- [Data for analysis]:
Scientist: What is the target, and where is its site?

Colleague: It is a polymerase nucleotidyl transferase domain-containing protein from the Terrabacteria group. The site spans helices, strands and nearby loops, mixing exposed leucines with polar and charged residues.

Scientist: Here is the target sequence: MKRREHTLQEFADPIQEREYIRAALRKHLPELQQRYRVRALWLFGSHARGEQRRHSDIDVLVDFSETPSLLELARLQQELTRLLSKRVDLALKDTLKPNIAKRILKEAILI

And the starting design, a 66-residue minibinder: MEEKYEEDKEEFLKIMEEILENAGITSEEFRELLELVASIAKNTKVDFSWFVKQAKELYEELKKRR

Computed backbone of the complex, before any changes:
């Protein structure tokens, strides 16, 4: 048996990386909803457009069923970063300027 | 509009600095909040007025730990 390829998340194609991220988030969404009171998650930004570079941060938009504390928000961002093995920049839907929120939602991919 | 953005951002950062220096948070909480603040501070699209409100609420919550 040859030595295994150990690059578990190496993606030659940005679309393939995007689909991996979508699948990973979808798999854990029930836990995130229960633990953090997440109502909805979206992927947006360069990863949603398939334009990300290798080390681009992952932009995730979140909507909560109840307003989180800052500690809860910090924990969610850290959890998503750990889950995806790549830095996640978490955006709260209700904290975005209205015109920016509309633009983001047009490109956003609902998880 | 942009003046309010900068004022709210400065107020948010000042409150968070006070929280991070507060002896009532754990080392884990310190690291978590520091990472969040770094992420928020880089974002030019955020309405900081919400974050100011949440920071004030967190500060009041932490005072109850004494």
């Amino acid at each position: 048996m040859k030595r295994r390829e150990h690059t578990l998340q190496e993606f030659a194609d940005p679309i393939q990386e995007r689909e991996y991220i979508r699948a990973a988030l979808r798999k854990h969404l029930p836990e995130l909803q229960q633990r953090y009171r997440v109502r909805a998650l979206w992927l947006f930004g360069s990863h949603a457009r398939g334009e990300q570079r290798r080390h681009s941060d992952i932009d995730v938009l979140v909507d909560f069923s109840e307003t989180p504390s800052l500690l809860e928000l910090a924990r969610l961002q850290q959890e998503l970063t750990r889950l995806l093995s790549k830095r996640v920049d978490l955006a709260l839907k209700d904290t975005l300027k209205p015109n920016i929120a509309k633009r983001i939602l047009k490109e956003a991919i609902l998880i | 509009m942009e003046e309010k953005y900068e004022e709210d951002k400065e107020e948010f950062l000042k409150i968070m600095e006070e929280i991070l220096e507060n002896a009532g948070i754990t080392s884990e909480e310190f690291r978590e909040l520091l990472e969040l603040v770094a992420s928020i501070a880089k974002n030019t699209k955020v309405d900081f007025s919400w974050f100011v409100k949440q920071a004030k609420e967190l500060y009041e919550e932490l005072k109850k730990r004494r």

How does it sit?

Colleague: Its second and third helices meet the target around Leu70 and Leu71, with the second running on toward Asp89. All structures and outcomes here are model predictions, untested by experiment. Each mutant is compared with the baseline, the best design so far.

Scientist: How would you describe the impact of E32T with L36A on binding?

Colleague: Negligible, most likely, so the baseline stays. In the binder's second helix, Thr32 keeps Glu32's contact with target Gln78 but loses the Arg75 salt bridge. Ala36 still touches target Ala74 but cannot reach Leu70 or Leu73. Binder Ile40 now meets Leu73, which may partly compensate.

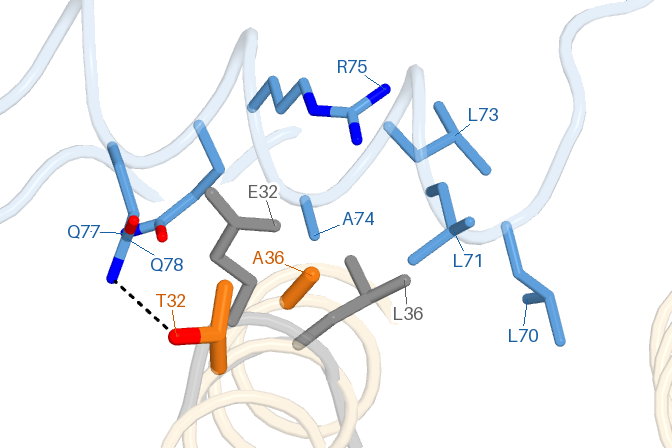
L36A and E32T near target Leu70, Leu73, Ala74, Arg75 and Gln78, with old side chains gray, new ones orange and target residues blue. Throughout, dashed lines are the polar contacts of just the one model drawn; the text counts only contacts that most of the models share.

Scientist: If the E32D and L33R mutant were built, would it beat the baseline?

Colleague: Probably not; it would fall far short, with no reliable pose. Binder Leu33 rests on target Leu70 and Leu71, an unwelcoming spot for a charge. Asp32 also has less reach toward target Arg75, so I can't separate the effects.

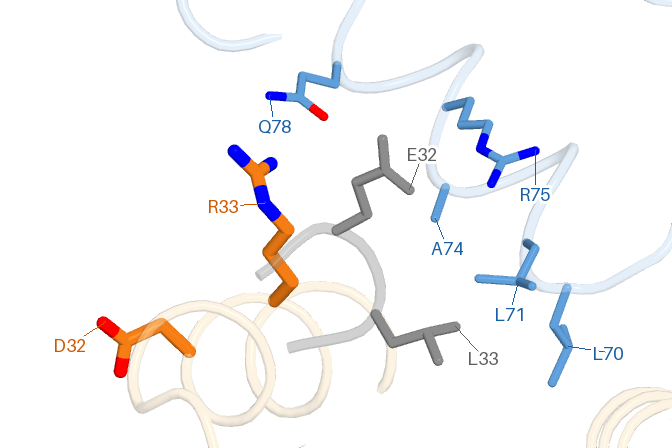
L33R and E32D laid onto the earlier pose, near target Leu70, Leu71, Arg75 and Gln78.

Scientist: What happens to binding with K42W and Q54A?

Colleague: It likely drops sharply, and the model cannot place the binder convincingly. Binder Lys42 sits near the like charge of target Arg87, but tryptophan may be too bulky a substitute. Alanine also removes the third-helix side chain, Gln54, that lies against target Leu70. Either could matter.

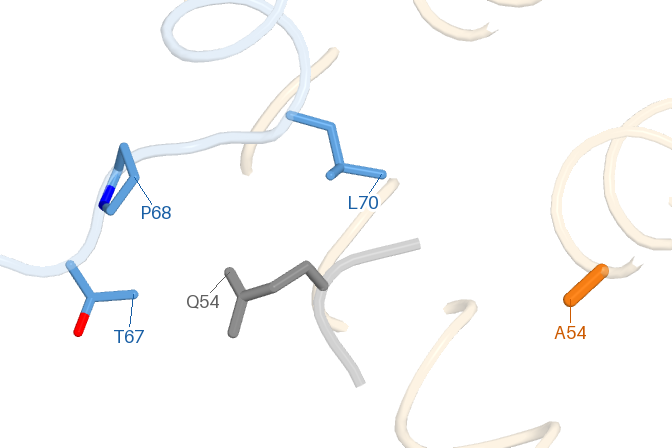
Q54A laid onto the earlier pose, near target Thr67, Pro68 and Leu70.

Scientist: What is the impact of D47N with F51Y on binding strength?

- [Work request]:
Without the pictures, return all the records precisely as they stand.

- [Solution to this task]:
Scientist: What is the target, and where is its site?

Colleague: It is a polymerase nucleotidyl transferase domain-containing protein from the Terrabacteria group. The site spans helices, strands and nearby loops, mixing exposed leucines with polar and charged residues.

Scientist: Here is the target sequence: MKRREHTLQEFADPIQEREYIRAALRKHLPELQQRYRVRALWLFGSHARGEQRRHSDIDVLVDFSETPSLLELARLQQELTRLLSKRVDLALKDTLKPNIAKRILKEAILI

And the starting design, a 66-residue minibinder: MEEKYEEDKEEFLKIMEEILENAGITSEEFRELLELVASIAKNTKVDFSWFVKQAKELYEELKKRR

Computed backbone of the complex, before any changes:
């Protein structure tokens, strides 16, 4: 048996990386909803457009069923970063300027 | 509009600095909040007025730990 390829998340194609991220988030969404009171998650930004570079941060938009504390928000961002093995920049839907929120939602991919 | 953005951002950062220096948070909480603040501070699209409100609420919550 040859030595295994150990690059578990190496993606030659940005679309393939995007689909991996979508699948990973979808798999854990029930836990995130229960633990953090997440109502909805979206992927947006360069990863949603398939334009990300290798080390681009992952932009995730979140909507909560109840307003989180800052500690809860910090924990969610850290959890998503750990889950995806790549830095996640978490955006709260209700904290975005209205015109920016509309633009983001047009490109956003609902998880 | 942009003046309010900068004022709210400065107020948010000042409150968070006070929280991070507060002896009532754990080392884990310190690291978590520091990472969040770094992420928020880089974002030019955020309405900081919400974050100011949440920071004030967190500060009041932490005072109850004494």
């Amino acid at each position: 048996m040859k030595r295994r390829e150990h690059t578990l998340q190496e993606f030659a194609d940005p679309i393939q990386e995007r689909e991996y991220i979508r699948a990973a988030l979808r798999k854990h969404l029930p836990e995130l909803q229960q633990r953090y009171r997440v109502r909805a998650l979206w992927l947006f930004g360069s990863h949603a457009r398939g334009e990300q570079r290798r080390h681009s941060d992952i932009d995730v938009l979140v909507d909560f069923s109840e307003t989180p504390s800052l500690l809860e928000l910090a924990r969610l961002q850290q959890e998503l970063t750990r889950l995806l093995s790549k830095r996640v920049d978490l955006a709260l839907k209700d904290t975005l300027k209205p015109n920016i929120a509309k633009r983001i939602l047009k490109e956003a991919i609902l998880i | 509009m942009e003046e309010k953005y900068e004022e709210d951002k400065e107020e948010f950062l000042k409150i968070m600095e006070e929280i991070l220096e507060n002896a009532g948070i754990t080392s884990e909480e310190f690291r978590e909040l520091l990472e969040l603040v770094a992420s928020i501070a880089k974002n030019t699209k955020v309405d900081f007025s919400w974050f100011v409100k949440q920071a004030k609420e967190l500060y009041e919550e932490l005072k109850k730990r004494r």

How does it sit?

Colleague: Its second and third helices meet the target around Leu70 and Leu71, with the second running on toward Asp89. All structures and outcomes here are model predictions, untested by experiment. Each mutant is compared with the baseline, the best design so far.

Scientist: How would you describe the impact of E32T with L36A on binding?

Colleague: Negligible, most likely, so the baseline stays. In the binder's second helix, Thr32 keeps Glu32's contact with target Gln78 but loses the Arg75 salt bridge. Ala36 still touches target Ala74 but cannot reach Leu70 or Leu73. Binder Ile40 now meets Leu73, which may partly compensate.

L36A and E32T near target Leu70, Leu73, Ala74, Arg75 and Gln78, with old side chains gray, new ones orange and target residues blue. Throughout, dashed lines are the polar contacts of just the one model drawn; the text counts only contacts that most of the models share.

Scientist: If the E32D and L33R mutant were built, would it beat the baseline?

Colleague: Probably not; it would fall far short, with no reliable pose. Binder Leu33 rests on target Leu70 and Leu71, an unwelcoming spot for a charge. Asp32 also has less reach toward target Arg75, so I can't separate the effects.

L33R and E32D laid onto the earlier pose, near target Leu70, Leu71, Arg75 and Gln78.

Scientist: What happens to binding with K42W and Q54A?

Colleague: It likely drops sharply, and the model cannot place the binder convincingly. Binder Lys42 sits near the like charge of target Arg87, but tryptophan may be too bulky a substitute. Alanine also removes the third-helix side chain, Gln54, that lies against target Leu70. Either could matter.

Q54A laid onto the earlier pose, near target Thr67, Pro68 and Leu70.

Scientist: What is the impact of D47N with F51Y on binding strength?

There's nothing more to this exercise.